The oral vaccine is credited with dramatically reducing the number of children paralyzed by polio. When the global eradication effort began in 1988, there were about 350,000 cases of wild polio a year. So far this year, there have been 19 cases of wild polio, all in Pakistan, Afghanistan and Mozambique.
In 2020, the number of polio cases linked to the vaccine hit a peak of more than 1,100 spread out across dozens of countries. It has since declined to around 200 this year so far.
Last year, WHO and partners also began using a newer oral polio vaccine, which contains a live but weakened virus that scientists believe is less likely to mutate into a dangerous form. But supplies are limited.
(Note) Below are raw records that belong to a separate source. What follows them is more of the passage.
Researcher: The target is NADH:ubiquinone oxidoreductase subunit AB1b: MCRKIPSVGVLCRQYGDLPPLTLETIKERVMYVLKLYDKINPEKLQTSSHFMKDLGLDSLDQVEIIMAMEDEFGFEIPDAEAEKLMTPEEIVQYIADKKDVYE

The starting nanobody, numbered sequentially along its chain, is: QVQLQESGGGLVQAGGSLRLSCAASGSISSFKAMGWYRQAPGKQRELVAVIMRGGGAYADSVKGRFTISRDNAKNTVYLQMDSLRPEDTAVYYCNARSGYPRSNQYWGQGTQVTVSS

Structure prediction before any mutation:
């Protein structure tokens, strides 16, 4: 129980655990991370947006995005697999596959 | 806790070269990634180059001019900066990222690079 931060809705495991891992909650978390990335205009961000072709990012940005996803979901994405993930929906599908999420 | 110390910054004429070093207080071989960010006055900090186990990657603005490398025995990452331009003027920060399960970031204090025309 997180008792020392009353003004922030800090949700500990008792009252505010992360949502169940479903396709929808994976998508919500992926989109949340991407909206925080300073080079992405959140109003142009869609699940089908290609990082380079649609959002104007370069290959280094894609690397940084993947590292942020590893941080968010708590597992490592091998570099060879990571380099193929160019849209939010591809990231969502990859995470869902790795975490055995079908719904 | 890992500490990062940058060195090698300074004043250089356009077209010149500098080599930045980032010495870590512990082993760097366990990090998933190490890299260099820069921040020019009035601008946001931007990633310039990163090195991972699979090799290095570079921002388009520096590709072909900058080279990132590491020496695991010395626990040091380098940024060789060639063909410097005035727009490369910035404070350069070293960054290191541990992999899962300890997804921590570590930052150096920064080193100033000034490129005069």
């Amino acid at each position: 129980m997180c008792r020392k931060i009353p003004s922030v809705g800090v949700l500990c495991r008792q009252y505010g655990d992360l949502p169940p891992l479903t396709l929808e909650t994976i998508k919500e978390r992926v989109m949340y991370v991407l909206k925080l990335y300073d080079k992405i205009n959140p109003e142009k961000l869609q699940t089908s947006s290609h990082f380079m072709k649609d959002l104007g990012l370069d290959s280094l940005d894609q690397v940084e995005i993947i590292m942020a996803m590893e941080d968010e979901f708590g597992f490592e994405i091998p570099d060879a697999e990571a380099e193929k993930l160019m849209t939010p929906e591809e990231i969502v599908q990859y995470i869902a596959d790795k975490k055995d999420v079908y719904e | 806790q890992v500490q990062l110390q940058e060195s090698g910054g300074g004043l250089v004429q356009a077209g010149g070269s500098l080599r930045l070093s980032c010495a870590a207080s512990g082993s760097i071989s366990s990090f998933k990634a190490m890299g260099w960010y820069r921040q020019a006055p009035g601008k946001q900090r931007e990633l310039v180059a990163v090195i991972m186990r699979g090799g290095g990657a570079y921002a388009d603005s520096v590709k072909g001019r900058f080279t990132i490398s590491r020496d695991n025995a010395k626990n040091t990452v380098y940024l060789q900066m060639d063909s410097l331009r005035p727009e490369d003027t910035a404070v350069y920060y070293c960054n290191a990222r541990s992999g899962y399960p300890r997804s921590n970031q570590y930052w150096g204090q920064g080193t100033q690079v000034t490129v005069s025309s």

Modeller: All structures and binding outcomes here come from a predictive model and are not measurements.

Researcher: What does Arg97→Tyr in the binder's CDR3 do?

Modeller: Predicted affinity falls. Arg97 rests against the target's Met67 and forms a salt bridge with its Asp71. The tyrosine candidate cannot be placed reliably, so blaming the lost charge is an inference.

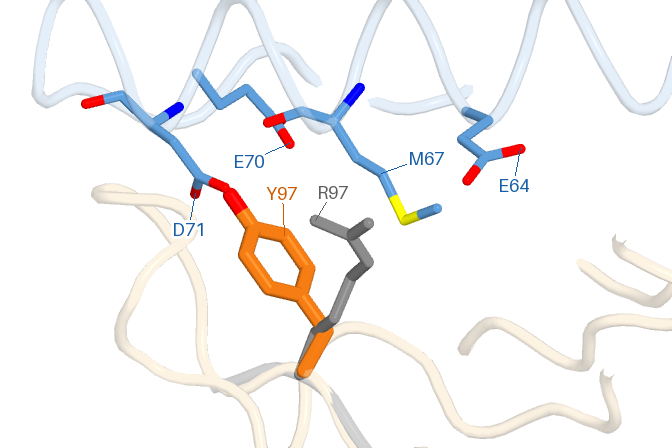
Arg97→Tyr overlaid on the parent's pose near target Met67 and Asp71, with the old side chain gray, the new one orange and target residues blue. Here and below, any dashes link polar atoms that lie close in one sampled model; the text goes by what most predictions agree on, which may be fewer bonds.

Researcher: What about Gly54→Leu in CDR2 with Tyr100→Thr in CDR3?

To stop polio in Britain, the U.S. and Israel, what is needed is more vaccination, experts say. That is something Columbia University’s Barrett worries could be challenging in the COVID-19 era.
“What’s different now is a reduction in trust of authorities and the political polarization in countries like the U.S. and the U.K.,” Barrett said. “The presumption that we can quickly get vaccination numbers up quickly may be more challenging now.”
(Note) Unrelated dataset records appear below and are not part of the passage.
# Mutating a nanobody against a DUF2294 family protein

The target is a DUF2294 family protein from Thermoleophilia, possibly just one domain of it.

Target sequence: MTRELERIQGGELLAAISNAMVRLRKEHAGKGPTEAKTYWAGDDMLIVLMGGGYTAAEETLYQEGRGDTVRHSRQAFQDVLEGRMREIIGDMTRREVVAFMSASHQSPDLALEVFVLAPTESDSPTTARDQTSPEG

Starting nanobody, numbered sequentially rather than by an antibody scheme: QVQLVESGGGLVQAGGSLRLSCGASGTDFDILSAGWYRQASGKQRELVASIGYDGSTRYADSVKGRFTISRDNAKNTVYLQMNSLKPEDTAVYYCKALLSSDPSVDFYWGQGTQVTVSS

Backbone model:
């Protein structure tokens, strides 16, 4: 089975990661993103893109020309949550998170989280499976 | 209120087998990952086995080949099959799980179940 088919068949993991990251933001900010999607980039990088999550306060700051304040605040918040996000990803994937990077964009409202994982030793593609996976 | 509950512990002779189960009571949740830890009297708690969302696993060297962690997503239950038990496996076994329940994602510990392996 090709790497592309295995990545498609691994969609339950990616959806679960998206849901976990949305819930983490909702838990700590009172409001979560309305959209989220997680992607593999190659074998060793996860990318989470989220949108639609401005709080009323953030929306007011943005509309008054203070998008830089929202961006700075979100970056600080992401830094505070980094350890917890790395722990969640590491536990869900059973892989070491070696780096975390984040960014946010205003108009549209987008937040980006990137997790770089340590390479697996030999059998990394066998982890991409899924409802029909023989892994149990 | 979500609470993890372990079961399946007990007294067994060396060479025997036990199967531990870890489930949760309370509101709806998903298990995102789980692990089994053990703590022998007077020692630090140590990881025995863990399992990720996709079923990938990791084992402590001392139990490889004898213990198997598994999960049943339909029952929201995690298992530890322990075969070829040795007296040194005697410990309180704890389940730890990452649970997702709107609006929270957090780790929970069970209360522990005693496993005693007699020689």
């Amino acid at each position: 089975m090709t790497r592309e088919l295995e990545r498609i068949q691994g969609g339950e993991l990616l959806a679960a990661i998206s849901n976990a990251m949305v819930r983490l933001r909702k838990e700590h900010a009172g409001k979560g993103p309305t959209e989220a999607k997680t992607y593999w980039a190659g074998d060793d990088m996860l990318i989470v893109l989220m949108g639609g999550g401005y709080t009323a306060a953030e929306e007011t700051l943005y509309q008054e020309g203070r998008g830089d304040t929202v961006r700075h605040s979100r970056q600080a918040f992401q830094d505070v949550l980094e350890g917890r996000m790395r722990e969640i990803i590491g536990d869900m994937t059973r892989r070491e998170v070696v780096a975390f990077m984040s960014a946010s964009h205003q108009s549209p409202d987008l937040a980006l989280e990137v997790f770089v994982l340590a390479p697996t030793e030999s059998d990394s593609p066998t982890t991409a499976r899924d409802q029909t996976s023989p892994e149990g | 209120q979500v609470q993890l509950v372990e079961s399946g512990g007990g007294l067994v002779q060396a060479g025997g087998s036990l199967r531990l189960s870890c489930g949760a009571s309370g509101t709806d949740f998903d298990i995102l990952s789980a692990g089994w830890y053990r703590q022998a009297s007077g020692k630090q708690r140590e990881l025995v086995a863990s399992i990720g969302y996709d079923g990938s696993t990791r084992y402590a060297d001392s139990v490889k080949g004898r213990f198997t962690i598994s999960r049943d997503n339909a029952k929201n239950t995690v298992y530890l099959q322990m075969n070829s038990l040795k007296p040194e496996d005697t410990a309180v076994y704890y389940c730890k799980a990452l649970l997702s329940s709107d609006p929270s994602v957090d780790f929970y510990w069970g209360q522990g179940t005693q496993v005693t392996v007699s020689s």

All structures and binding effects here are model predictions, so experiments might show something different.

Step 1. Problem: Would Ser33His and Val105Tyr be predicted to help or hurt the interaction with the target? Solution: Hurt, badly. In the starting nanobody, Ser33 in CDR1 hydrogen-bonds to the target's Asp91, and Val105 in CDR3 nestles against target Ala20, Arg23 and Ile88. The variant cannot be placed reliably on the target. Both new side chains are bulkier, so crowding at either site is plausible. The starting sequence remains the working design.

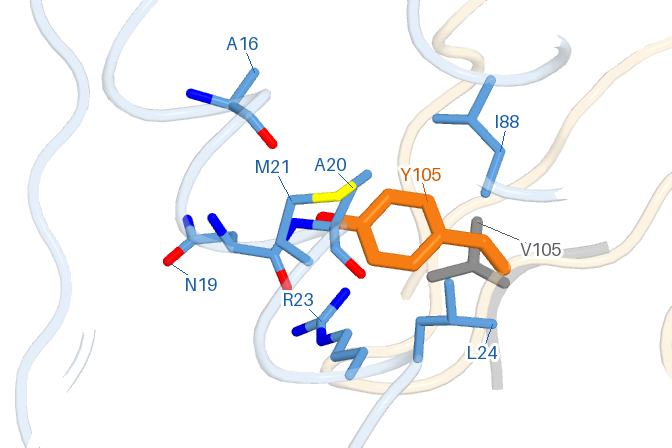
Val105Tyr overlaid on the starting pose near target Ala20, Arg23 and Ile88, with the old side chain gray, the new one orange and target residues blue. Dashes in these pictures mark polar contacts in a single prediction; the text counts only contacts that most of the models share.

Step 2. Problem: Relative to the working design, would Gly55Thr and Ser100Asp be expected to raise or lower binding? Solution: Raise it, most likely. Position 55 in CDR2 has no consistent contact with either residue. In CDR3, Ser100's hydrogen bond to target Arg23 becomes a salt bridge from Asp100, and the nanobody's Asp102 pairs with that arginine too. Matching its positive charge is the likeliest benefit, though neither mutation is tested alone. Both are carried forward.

Oyewale Tomori, a virologist who helped direct Nigeria’s effort to eliminate polio, said that in the past, he and colleagues balked at describing outbreaks as “vaccine-derived,” wary it would make people fearful of the vaccine.
“All we can do is explain how the vaccine works and hope that people understand that immunization is the best protection, but it’s complicated,” Tomori said. “In hindsight, maybe it would have been better not to use this vaccine, but at that time, nobody knew it would turn out like this.”